Realizada em 18 de março e exibida para todo o país neste mês pelo Fantástico, a operação Sangue Frio revela indícios de aplicação inadequada de medicamentos, desvio de dinheiro do SUS (Sistema Único de Saúde) e desmonte da rede pública para privilegiar o setor privado.
“As pessoas têm vindo mais para ter certeza de que os seus familiares tiveram bom atendimento. Muita gente suspeita. Têm receio, hoje em dia, de os familiares não terem sido bem atendido”, afirma a promotora Paula Volpe, que levou à Justiça o pedido de afastamento da então diretoria do Hospital do Câncer Alfredo Abrão.
Conforme a promotora, são pessoas que perderam familiares e querem relatar o que acreditam serem irregularidades.
“São colhidas as declarações dos familiares, documentação, atestado de óbito e eventuais prontuários”, relata. O MPE faz a ponte entre as pessoas e os órgãos responsáveis por esse tipo de apuração. Os documentos são enviados para o Denasus, ouvidoria da SES (Secretaria Estadual de Saúde) e CRMMS (Conselho Regional de Medicina).

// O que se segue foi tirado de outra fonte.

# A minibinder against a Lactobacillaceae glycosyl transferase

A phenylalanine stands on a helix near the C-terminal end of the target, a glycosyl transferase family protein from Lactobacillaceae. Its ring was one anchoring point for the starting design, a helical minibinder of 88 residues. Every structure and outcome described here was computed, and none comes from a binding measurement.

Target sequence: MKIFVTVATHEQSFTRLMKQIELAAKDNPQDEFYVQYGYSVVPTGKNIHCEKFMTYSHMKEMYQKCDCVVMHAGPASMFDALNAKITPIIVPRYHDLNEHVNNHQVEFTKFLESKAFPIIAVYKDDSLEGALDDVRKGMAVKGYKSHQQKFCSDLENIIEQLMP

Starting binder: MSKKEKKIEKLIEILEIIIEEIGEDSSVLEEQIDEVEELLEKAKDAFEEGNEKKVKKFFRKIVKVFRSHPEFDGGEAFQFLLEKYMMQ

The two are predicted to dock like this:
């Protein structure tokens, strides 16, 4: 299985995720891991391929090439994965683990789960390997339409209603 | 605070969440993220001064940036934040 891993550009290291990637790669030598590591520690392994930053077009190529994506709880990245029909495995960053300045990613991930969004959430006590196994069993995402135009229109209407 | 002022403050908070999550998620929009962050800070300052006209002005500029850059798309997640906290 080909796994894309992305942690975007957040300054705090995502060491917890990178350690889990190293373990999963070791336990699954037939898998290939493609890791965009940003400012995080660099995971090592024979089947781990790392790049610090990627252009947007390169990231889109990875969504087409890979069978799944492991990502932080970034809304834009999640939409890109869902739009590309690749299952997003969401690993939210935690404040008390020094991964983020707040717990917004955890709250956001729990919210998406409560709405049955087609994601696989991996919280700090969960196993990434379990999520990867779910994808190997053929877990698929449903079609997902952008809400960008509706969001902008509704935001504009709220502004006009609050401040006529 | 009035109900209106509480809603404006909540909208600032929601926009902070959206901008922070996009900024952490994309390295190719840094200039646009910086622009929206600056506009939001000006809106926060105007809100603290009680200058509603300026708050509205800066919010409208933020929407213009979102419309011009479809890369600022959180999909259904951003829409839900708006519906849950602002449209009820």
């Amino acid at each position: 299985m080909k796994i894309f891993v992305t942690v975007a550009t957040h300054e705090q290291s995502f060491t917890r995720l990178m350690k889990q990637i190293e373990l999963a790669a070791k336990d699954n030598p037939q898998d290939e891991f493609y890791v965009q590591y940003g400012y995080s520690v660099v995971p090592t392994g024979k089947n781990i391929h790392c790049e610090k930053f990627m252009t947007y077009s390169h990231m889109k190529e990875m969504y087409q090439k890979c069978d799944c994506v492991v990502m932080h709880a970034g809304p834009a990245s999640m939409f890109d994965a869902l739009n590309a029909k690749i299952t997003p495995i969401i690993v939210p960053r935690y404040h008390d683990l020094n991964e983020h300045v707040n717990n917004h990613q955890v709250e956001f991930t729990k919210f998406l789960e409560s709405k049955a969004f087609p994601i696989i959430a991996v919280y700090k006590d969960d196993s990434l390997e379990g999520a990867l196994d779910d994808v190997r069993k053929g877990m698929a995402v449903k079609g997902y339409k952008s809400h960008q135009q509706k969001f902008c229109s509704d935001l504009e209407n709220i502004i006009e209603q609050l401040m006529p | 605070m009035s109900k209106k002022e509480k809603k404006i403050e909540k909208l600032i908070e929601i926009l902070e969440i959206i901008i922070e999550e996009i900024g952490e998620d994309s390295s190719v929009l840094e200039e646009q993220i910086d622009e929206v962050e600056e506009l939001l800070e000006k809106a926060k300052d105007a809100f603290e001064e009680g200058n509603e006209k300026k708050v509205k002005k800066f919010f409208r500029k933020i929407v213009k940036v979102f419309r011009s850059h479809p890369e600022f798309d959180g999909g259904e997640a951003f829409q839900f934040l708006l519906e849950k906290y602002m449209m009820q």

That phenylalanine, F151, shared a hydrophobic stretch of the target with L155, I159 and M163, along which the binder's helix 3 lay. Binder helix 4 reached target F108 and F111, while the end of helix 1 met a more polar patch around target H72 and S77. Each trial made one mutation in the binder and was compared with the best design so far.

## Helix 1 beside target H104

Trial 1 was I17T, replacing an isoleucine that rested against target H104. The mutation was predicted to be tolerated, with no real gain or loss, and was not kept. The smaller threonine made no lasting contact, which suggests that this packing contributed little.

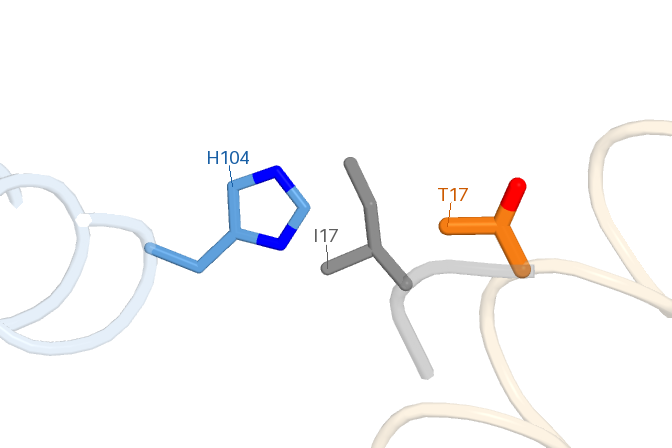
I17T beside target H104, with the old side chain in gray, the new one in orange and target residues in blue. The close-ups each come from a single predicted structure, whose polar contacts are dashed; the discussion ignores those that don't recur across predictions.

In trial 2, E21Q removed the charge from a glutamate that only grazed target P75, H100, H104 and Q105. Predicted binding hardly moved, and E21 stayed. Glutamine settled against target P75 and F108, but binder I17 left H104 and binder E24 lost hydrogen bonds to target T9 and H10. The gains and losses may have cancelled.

“São órgãos compostos de médicos, principalmente o Denasus, que podem analisar com conhecimento clínico que a gente do Direito não tem”, explica a promotora. Aos familiares, ela lembra que o câncer é uma doença séria, capaz de levar à morte.

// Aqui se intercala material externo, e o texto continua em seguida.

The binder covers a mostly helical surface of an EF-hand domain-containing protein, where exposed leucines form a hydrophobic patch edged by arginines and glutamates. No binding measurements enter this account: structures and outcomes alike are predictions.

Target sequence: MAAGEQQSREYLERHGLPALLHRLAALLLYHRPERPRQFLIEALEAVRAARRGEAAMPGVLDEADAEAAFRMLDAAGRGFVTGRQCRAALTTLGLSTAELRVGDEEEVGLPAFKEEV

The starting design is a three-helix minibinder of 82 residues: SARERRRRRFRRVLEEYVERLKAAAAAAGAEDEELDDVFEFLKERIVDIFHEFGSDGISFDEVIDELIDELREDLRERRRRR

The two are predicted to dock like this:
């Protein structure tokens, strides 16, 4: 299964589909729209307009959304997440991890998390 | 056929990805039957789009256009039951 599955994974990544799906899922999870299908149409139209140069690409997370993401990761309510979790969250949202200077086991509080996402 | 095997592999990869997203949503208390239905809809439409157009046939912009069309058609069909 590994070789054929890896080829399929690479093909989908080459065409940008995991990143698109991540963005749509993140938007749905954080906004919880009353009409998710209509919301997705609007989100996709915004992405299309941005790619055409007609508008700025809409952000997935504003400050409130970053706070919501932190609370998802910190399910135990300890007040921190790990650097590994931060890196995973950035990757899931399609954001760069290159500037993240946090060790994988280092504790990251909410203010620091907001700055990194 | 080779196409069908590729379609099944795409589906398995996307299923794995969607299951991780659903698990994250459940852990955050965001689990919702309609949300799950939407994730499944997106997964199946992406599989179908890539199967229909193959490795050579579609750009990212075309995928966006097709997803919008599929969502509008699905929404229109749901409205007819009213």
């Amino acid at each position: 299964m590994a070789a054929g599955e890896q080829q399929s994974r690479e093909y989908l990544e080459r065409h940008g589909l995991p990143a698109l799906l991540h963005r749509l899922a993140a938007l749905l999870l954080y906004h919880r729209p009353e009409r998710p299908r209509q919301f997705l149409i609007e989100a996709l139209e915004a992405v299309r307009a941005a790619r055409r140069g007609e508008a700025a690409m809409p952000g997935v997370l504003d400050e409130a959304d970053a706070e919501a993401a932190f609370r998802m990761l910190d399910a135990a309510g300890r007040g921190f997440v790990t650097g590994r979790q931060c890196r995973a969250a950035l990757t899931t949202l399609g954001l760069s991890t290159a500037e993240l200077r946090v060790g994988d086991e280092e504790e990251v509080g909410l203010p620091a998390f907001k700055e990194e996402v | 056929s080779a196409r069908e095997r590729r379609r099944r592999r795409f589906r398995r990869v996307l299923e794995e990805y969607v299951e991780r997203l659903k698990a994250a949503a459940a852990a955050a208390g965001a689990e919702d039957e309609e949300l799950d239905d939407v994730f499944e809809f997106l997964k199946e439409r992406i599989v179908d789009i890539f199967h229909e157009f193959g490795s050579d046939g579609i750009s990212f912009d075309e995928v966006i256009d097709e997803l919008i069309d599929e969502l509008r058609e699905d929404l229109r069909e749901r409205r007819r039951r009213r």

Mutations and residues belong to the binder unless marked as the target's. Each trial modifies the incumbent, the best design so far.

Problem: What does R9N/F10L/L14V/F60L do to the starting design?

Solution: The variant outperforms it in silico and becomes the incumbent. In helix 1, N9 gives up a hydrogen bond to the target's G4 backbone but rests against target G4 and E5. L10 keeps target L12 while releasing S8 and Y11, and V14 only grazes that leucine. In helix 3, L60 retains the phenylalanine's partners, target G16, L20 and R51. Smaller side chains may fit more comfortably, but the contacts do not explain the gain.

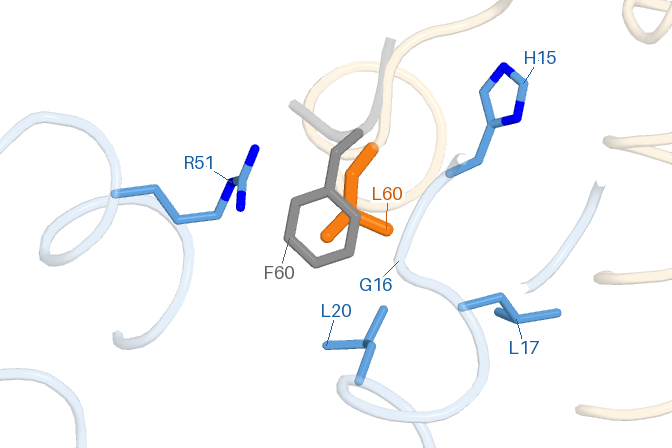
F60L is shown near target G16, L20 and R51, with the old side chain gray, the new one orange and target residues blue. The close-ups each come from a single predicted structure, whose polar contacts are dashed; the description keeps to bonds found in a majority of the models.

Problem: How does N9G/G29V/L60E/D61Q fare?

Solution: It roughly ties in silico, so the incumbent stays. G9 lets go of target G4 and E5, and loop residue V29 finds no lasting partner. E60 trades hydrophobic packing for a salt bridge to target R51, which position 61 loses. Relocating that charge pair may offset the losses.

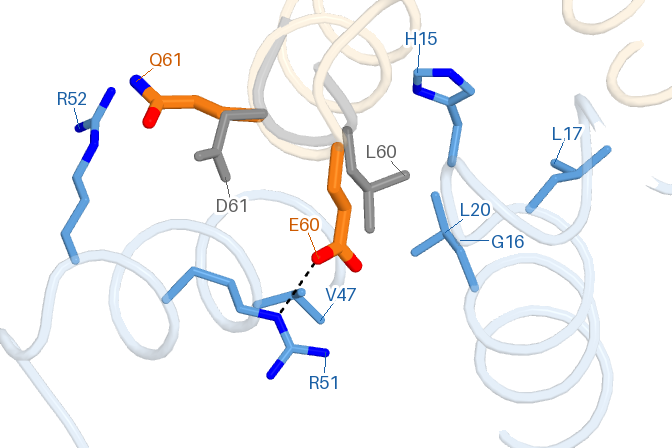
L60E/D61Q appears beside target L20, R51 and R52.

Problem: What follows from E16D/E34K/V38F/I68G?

Divulgação de escutas telefônicas lança dúvida sobre a qualidade do atendimento. Numa delas, a farmacêutica Renata Burale aparece trocando remédio receitado pela médica por um mais barato, a pedido da diretora administrativa na época. Em um dos diálogos gravados pela Polícia Federal, a farmacêutica diz: “Estou com uma prescrição aqui de um paciente do CTI, que a médica passou um antifúngico pra ele”. Betina Siufi: “É caro pra cacete esse negócio. Nem f..., desculpa o termo. Tá?”. Renata diz: “Essa doutora Camila que passa essas coisas cabulosa. Na hora que eu vi o preço, eu falei ‘Não’”.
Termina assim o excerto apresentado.